- **WHAT THE TASK ASKS**: Where a line below holds the string "other", that line goes into the answer.
----------
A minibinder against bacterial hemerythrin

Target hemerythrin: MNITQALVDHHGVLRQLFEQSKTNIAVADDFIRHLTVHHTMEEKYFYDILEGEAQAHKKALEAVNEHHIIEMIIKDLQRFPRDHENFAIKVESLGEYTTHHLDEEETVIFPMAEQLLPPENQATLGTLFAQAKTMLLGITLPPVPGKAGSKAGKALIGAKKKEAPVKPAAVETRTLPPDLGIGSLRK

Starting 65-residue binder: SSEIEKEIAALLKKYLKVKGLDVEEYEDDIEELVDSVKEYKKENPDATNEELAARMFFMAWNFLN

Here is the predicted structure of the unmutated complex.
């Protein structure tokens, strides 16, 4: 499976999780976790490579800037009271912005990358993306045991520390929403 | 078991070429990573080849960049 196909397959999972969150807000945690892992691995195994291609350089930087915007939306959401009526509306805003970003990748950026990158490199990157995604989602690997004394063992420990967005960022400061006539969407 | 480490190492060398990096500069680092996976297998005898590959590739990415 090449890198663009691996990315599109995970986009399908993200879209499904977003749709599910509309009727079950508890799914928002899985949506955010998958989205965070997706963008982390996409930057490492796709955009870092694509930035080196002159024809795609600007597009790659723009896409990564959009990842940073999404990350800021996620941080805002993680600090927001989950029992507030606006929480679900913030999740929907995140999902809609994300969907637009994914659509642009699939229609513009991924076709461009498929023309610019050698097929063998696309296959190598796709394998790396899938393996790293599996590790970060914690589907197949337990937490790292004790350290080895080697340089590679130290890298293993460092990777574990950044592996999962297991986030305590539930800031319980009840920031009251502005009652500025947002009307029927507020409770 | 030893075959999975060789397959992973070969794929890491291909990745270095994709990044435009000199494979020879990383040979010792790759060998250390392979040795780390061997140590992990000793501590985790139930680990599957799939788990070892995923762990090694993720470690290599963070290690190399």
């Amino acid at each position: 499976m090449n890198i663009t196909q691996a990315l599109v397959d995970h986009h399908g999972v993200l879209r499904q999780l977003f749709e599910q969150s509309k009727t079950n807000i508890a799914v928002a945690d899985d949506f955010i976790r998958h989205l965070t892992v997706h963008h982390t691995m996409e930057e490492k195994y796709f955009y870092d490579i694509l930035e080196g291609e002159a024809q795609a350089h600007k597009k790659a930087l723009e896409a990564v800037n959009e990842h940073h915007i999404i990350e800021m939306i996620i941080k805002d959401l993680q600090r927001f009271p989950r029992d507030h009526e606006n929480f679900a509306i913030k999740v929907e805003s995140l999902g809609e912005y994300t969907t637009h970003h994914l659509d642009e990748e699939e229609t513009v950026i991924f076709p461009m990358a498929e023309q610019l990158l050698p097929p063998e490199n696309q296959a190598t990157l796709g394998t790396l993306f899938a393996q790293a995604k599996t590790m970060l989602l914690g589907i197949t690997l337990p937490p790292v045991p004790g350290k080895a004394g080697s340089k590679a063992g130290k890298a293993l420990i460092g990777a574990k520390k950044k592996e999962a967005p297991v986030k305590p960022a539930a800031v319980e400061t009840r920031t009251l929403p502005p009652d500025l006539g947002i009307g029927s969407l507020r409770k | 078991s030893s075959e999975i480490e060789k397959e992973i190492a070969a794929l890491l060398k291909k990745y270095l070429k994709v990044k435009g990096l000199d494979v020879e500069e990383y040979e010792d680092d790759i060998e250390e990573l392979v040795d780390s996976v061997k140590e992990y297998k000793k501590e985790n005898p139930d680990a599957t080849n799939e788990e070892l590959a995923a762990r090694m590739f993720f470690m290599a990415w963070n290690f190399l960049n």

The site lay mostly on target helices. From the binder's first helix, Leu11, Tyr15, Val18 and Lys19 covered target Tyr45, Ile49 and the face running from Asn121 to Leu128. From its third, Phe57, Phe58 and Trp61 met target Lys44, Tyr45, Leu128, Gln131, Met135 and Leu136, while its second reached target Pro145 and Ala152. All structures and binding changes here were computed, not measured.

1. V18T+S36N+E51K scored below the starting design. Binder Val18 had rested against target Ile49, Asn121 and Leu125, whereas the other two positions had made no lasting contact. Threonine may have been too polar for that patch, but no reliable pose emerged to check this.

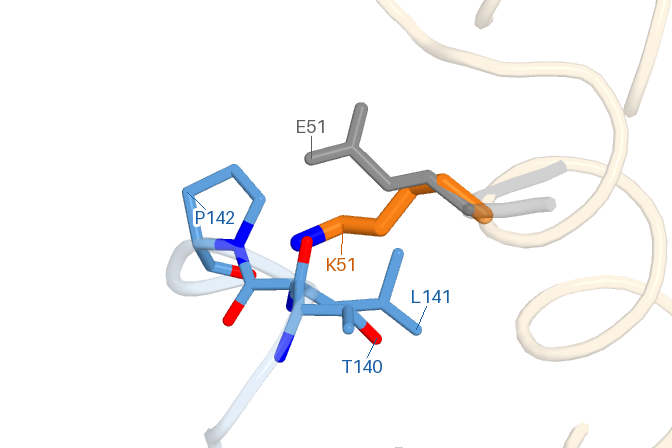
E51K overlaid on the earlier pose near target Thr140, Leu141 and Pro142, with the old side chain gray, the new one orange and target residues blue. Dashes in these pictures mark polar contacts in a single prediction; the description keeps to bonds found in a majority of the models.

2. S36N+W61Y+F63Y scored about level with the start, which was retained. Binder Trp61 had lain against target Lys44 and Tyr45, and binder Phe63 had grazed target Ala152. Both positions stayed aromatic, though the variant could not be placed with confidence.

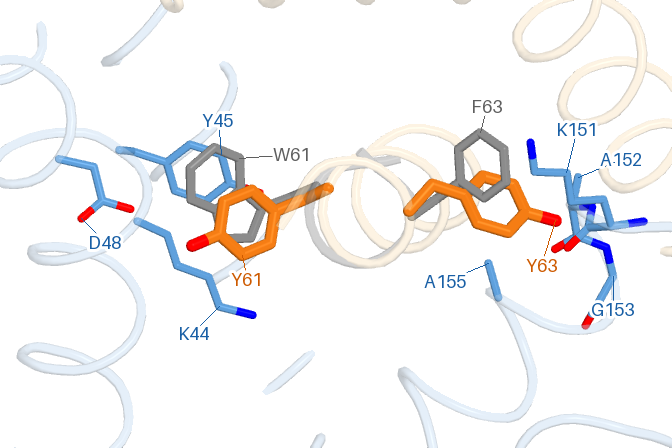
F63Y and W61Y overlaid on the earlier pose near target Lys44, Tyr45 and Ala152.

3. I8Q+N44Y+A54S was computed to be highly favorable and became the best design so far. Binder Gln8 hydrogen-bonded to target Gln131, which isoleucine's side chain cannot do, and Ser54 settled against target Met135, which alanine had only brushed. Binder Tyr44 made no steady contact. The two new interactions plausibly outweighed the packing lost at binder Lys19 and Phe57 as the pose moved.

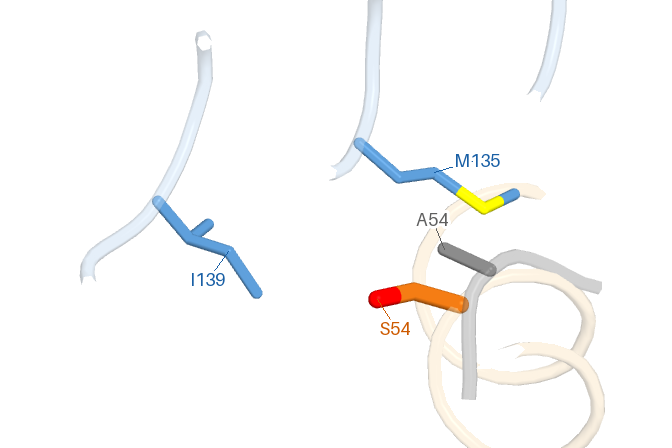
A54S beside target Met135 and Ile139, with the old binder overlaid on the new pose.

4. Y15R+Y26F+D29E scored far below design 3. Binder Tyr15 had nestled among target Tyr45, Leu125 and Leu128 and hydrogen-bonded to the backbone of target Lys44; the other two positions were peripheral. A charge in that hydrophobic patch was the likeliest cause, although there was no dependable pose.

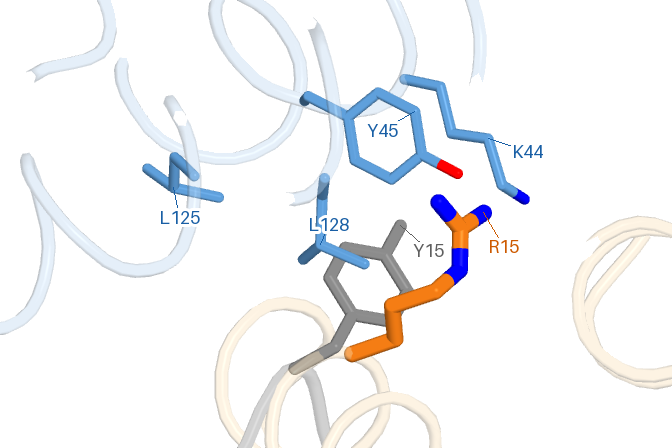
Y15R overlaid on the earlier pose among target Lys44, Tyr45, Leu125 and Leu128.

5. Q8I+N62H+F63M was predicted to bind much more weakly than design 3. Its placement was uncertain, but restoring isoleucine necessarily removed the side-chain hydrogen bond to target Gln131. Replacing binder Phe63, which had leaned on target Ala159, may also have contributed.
----------
- **ANSWER TO THIS PROBLEM**:
1. V18T+S36N+E51K scored below the starting design. Binder Val18 had rested against target Ile49, Asn121 and Leu125, whereas the other two positions had made no lasting contact. Threonine may have been too polar for that patch, but no reliable pose emerged to check this.
4. Y15R+Y26F+D29E scored far below design 3. Binder Tyr15 had nestled among target Tyr45, Leu125 and Leu128 and hydrogen-bonded to the backbone of target Lys44; the other two positions were peripheral. A charge in that hydrophobic patch was the likeliest cause, although there was no dependable pose.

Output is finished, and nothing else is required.